Geologic formation in New Mexico and Oklahoma

The Bell Ranch Formation is a Late Jurassic (Kimmeridgian) geologic formation in eastern and northeastern New Mexico and the western Oklahoma panhandle. Fossil theropod tracks have been reported from the formation.

== Description ==
At the type section near Tucumcari, the formation consists of alternating beds of light gray sandstone and brownish red siltstone. Bed thicknesses vary from 2-10 feet, distinguishing the unit from the massive sandstone of the underlying Exeter Sandstone and poorly bedded sediments of the overlying Morrison Formation.
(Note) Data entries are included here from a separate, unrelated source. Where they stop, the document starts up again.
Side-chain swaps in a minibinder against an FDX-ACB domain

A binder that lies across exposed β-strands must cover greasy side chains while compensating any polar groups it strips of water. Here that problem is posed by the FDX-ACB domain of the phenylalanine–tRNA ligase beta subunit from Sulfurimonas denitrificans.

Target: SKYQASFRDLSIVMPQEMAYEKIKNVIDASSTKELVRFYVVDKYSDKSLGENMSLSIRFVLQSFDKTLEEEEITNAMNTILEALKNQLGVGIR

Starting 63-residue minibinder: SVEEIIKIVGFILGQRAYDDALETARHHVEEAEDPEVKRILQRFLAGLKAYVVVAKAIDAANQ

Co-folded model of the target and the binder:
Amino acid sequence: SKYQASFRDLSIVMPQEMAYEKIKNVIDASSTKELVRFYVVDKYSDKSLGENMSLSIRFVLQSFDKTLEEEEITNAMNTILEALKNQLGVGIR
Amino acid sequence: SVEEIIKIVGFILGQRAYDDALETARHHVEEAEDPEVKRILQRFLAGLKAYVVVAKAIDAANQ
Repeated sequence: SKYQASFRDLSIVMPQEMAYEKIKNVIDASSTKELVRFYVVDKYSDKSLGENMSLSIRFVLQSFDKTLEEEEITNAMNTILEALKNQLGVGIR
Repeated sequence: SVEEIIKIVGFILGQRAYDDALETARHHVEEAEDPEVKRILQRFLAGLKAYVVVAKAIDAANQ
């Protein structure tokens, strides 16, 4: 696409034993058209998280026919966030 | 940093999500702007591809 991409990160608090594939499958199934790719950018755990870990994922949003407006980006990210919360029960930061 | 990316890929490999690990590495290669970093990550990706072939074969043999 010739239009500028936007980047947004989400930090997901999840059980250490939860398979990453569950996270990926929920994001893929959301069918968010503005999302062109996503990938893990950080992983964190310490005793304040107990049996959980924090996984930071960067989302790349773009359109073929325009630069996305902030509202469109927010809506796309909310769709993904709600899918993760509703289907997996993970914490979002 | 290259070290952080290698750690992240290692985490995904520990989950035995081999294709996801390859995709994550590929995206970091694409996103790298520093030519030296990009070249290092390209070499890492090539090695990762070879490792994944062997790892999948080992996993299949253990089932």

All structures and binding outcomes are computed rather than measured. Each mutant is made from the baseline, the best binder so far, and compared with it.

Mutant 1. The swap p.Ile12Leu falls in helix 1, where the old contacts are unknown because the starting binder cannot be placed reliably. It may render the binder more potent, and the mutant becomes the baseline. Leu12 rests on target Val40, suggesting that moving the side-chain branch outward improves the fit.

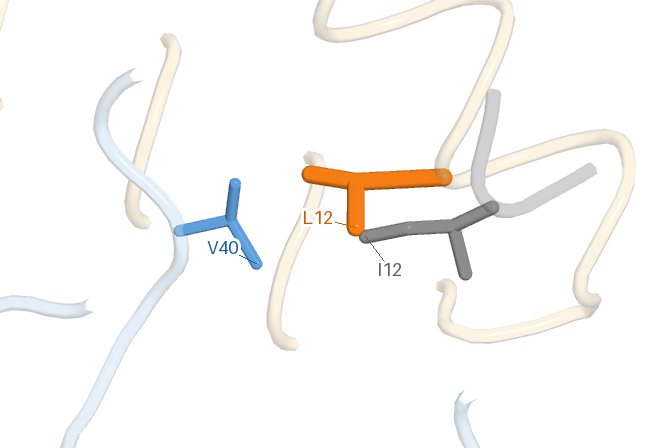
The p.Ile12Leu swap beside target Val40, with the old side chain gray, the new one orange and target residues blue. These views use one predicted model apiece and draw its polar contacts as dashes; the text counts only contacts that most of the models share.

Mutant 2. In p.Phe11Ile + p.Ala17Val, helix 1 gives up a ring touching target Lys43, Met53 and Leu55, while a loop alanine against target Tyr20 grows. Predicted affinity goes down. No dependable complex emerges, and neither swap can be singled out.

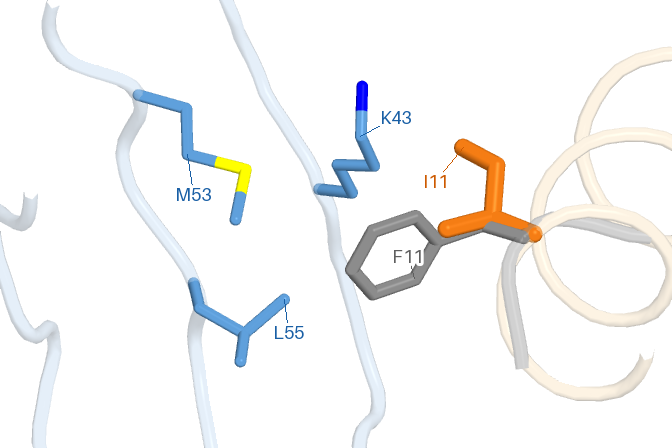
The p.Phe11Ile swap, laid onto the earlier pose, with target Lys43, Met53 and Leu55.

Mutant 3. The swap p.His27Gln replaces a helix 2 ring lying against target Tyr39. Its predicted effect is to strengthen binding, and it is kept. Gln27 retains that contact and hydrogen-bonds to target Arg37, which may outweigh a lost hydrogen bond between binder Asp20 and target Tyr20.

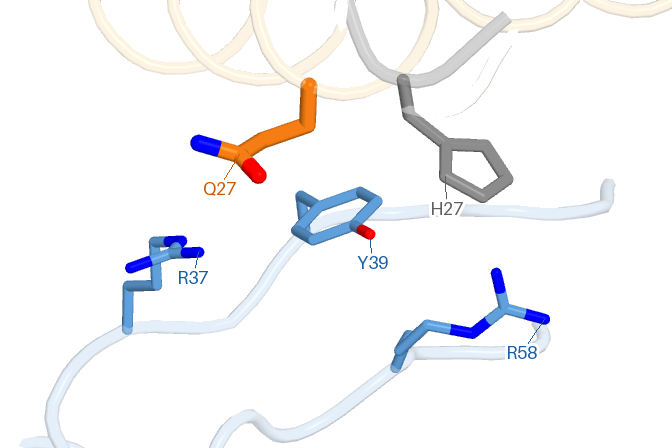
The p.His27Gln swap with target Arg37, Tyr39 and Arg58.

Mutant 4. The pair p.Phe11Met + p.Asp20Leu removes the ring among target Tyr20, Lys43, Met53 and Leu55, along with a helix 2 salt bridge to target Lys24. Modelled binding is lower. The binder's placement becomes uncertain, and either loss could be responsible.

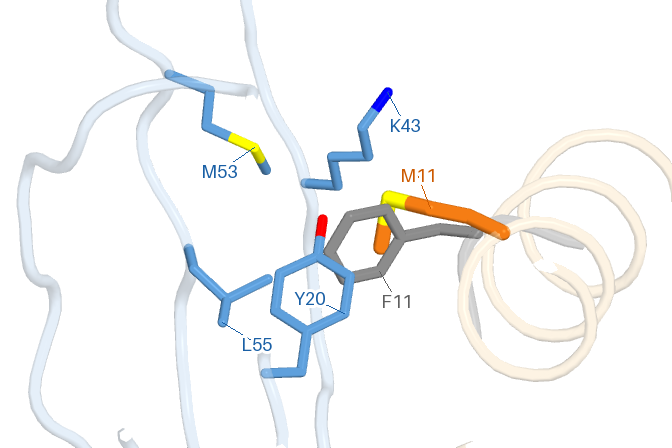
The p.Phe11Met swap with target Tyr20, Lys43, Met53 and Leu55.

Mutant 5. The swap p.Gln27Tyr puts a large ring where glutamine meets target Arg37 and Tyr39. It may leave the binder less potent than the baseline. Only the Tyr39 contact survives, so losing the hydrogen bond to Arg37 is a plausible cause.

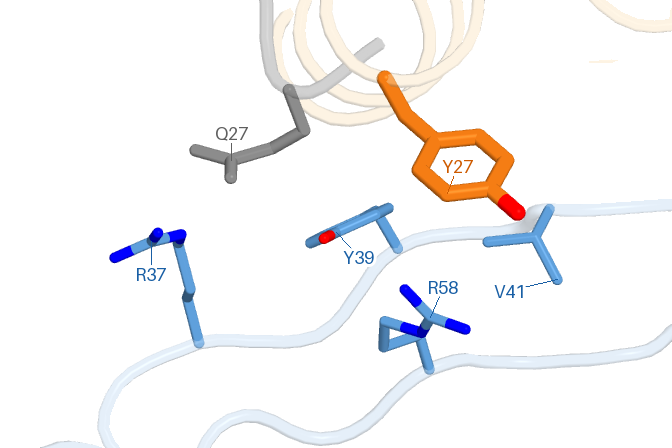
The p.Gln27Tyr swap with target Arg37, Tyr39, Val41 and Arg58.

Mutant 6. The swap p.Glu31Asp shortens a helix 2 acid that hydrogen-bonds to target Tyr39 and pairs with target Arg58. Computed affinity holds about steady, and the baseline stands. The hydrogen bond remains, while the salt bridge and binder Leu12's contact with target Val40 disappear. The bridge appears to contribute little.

Small gypsum nodules are present in the upper beds. Thickness is up to 66 feet. Further north, in the valley of the Dry Cimarron, the facies changes to dark mudstone with no cycles and more abundant gypsum. Here the thickness is no more than 8 meters.

== Fossil content ==
The formation contains sandy track beds which are "mud-cracked" with finer brownish silty interbeds and an overlying conglomeratic sandstone which fills the mudcracks of the upper bed. Three trackways of large dinosaurs are present.

- Ichnofossils
- Grallator (Eubrontes)
- cf. Gypsichnites sp.

==History of investigation==
The beds making up the unit were originally assigned to the Wanakah Formation, but were renamed by Griggs and Read in 1959 for exposures at Carpenter's Point, 13 miles northwest of Tucumcari. The correlation with the Wanakah is uncertain. In 1987, Conrad et al. correlated the "brown-silt member" assigned by Baldwin and Muehlberger to the Morrison Formation in the valley of the Dry Cimarron to the Bell Ranch Formation.

In 1992, Anderson and Lucas advocated abandoning the Bell Ranch Formation in favor of the Summerville Formation. However, this has not be universally accepted.